There won’t be 10-mile tailbacks to Dover and food shortages, but we will be worse off over time.

Herein lies the critical problem for Johnson and the critical opportunity for us pro-Europeans. Just as the ‘law of compound interest’ is one of the greatest insights of economics – when you let money accumulate at compound interest over a long enough period of time, it increases far more than you imagine at the outset – so the ‘law of compound decline’ is one of the greatest forces in politics.

Once a nation starts declining, the pain and suffering escalate much more rapidly than you expect at the outset when the change is only fractional. Ask the Venetians and the Egyptians.

Even two years of a British economy growing at a slower rate than France and Germany’s will make itself felt in lower incomes. And if this hits bankers and lawyers disproportionately, as the City suffers from the end of ‘passporting’ of financial services and the relocation of some business to Paris and Frankfurt, the squeals on the golf courses of Surrey and Sussex, and in Tory constituency associations, will get steadily louder.
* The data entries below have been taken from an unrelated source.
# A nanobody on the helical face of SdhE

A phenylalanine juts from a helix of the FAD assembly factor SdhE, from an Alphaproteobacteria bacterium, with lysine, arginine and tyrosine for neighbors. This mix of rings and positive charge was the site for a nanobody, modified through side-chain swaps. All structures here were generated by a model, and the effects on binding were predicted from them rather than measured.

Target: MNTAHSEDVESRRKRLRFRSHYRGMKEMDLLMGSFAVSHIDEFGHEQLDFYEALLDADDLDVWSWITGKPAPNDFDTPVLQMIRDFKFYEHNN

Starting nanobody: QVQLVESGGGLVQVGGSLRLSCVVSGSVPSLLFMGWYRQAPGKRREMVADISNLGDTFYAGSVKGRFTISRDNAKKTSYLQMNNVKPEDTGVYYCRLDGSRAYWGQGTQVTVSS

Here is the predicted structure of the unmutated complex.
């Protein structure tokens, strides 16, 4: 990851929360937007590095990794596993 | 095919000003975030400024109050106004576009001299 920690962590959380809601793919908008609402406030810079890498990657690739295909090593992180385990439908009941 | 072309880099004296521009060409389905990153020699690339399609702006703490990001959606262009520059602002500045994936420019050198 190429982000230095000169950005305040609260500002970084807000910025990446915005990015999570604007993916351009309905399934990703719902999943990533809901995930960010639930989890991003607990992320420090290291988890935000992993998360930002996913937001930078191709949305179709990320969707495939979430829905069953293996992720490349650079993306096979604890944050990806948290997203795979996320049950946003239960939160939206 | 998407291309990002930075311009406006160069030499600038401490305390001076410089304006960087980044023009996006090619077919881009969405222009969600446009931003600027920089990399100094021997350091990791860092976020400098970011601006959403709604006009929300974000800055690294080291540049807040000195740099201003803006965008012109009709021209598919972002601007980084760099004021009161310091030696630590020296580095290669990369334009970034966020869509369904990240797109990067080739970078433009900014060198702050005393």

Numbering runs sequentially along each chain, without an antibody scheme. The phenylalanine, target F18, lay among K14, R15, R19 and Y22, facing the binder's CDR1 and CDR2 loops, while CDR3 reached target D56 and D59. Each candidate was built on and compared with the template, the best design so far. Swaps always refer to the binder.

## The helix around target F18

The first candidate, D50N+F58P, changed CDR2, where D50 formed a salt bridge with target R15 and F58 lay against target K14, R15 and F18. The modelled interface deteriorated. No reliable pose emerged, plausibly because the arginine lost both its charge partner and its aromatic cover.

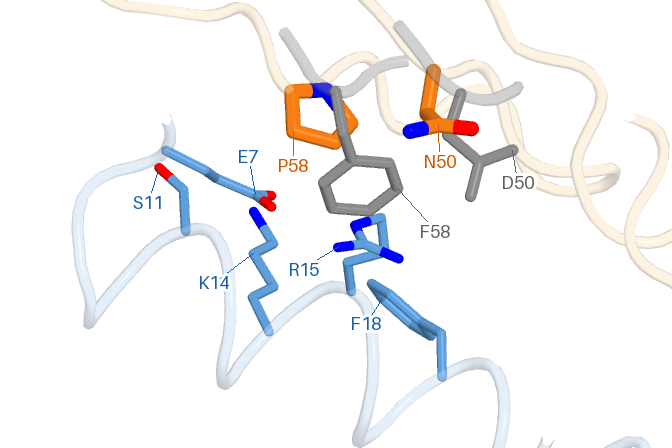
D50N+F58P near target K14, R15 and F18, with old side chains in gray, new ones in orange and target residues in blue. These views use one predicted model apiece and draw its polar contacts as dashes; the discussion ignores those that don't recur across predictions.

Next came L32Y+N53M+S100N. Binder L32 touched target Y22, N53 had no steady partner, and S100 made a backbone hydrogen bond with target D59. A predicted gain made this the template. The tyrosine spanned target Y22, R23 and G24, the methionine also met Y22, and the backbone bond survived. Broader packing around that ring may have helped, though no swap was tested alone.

This is déjà vu too. For it was precisely the growing sense of falling behind the French and Germans which persuaded Harold Macmillan, that ever feline physician of Tory Middle England, to make the first application to join what was then the European Economic Community in 1961. It took precisely 11 years to get from there to joining under Heath in 1972.

So put a big circle around 2031 in your New European calendar.